Лапшин
Шрифт:
— Нечего! — говорил он. — Спать пора!
Как всегда в дни окончания подготовки крупного дела, бригаду лихорадило, и только один Лапшин сохранял спокойствие и подшучивал даже больше, чем обычно. Это было в его характере. Чем яснее он понимал, что Мамалыга даром не сдастся, тем благодушнее и покойнее он выглядел и тем меньше говорил о предстоящем деле.
В самый день операции, когда ему докладывали о ходе подготовки, он рассеянно морщился и говорил:
— Да? Ну что ж, ладно!
Ранним вечером у него в кабинете зазвонил телефон, и он услышал голос Адашовой.
— Иван
— Точно, — сказал Лапшин.
— Можно к вам приехать? — спросила Адашова. — У меня вечер свободный.
— Да сейчас я занят, — сказал он, — тут у меня всякие делишки.
Она помолчала.
— Как вы живете? — спросил Лапшин.
От звука ее голоса у него билось сердце, он не знал, что сказать, и во второй раз спросил:
— Как же вы живете?
— Да никак, — вяло сказала она, — работаю, репетирую.
Ему хотелось сказать ей, что он, вероятно, любит ее, что он думает о ней все время и что он понимает, насколько все это глупо. Но он спросил, как Захаров и переделали ли уже пьесу или еще нет.
— Переделали, — грустно сказала она. — До свидания, Иван Михайлович!
Лапшин помолчал, ожидая чего-то, и услышал, как Адашова повесила трубку. «В девчонку, — думал он, шагая по кабинету, — ну ей двадцать семь — двадцать восемь, и что нам с ней делать? Про жуликов говорить?» Он постучал себя по лбу и постоял у окна, глядя на площадь Урицкого.
В восьмом часу вечера Окошкин на оперативной машине привез из кафе «Европа» двух участников группы Мамалыги. У одного из них был наган, у другого — пистолет Борхарда, правда без патронов. Первый назвался Петром Седых, второй показал паспорт иностранного подданного.
— Ах, вот как, — сказал Лапшин тонким голосом, — целый цирк!

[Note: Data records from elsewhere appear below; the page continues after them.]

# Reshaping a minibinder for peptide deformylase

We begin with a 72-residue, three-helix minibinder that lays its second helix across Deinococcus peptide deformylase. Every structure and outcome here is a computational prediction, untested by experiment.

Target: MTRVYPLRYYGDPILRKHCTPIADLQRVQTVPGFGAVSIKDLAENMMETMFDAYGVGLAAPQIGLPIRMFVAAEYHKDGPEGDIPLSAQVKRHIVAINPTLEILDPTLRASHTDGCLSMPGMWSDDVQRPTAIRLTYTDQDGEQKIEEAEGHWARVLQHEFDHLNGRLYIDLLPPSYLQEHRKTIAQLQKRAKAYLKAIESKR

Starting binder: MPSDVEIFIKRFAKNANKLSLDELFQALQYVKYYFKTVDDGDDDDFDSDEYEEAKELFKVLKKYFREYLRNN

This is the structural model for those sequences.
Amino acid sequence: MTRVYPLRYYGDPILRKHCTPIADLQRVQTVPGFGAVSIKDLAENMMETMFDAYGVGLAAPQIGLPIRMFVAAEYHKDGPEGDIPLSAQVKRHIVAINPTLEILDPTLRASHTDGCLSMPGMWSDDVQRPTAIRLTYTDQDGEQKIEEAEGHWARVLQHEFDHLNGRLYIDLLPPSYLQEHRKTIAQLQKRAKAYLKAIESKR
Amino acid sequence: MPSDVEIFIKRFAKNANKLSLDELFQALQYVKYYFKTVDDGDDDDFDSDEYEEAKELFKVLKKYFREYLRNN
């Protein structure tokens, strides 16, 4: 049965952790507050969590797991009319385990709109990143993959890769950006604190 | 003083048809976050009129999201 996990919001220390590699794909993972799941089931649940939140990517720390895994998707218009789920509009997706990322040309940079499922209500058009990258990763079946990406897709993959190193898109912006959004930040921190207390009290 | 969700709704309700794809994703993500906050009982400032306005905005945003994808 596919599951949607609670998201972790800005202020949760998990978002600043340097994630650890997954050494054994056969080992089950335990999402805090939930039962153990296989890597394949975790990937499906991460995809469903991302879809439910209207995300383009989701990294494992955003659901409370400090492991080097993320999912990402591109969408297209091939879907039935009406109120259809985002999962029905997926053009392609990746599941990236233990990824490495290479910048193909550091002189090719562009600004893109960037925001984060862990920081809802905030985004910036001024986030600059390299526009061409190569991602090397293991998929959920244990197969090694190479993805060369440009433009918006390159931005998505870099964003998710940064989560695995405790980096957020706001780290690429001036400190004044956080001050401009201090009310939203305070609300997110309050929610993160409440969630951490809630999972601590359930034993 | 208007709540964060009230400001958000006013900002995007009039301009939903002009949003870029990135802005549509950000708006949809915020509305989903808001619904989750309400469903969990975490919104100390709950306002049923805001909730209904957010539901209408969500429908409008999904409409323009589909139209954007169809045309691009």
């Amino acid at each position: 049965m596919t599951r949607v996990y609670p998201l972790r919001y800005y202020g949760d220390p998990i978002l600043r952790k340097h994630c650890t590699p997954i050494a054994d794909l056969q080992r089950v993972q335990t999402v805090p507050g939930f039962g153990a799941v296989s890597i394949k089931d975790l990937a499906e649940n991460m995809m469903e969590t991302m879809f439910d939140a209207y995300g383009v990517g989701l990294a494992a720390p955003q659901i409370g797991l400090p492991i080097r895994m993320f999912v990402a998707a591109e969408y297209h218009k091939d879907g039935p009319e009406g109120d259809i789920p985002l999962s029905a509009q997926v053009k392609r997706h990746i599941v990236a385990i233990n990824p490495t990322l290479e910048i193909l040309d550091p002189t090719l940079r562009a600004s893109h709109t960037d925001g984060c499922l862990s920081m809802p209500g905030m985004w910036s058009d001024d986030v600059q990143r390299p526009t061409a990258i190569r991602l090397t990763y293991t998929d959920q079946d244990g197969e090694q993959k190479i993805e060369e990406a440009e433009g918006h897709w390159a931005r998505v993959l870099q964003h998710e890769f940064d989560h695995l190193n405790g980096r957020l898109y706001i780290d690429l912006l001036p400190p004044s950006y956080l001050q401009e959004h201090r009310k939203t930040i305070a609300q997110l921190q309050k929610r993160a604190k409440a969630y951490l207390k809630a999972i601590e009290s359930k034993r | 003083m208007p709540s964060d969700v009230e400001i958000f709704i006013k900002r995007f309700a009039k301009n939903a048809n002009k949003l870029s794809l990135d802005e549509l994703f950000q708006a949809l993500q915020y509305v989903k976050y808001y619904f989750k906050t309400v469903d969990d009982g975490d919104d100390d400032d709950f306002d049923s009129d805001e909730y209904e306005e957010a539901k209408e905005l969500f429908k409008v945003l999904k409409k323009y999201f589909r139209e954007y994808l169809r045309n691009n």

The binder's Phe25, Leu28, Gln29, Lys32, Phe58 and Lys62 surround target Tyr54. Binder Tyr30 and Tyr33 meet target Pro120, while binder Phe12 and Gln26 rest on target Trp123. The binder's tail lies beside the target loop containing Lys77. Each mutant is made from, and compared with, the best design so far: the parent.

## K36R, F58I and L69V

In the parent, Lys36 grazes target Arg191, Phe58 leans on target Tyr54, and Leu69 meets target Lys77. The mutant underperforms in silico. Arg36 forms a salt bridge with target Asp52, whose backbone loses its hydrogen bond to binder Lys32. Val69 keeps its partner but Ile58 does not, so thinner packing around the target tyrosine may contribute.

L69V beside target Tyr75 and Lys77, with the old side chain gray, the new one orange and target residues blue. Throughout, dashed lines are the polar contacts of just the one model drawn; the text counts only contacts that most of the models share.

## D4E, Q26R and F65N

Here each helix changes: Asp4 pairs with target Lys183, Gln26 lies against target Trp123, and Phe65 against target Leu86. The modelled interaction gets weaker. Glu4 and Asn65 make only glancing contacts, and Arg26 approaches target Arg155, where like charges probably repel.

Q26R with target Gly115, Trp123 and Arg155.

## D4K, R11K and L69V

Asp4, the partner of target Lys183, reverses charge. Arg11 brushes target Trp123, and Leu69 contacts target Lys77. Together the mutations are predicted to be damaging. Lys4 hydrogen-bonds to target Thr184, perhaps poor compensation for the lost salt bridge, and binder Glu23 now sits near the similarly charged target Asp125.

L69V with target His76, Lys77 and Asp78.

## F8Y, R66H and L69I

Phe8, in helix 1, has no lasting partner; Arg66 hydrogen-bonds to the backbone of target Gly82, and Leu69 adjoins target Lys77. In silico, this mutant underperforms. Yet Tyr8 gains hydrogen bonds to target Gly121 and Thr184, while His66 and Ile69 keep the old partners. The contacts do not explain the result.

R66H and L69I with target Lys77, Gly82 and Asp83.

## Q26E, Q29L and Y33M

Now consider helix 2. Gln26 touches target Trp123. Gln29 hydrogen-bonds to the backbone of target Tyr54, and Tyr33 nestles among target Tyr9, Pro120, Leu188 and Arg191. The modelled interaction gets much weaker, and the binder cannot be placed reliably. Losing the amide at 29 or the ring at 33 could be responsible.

Он позвонил, чтобы иностранного подданного увели, и стал допрашивать Седых. Он уже ни о чем не думал, ее предстоящего ныне дела, ни о чем не помнил, ничего не понимал. И выражение глаз у него сделалось неприятное, спрятанное, и только голос был как обычно — покойный, иногда с растяжечкой. Седых ничего нового ему не сказал, а только подтвердил то, что было известно еще вчера: у Мамалыги вечером большое гуляние. Седых увели, Лапшин залпом выпил стакан остывшего чаю с лимоном и, скрипя сапогами, пошел по комнатам бригады.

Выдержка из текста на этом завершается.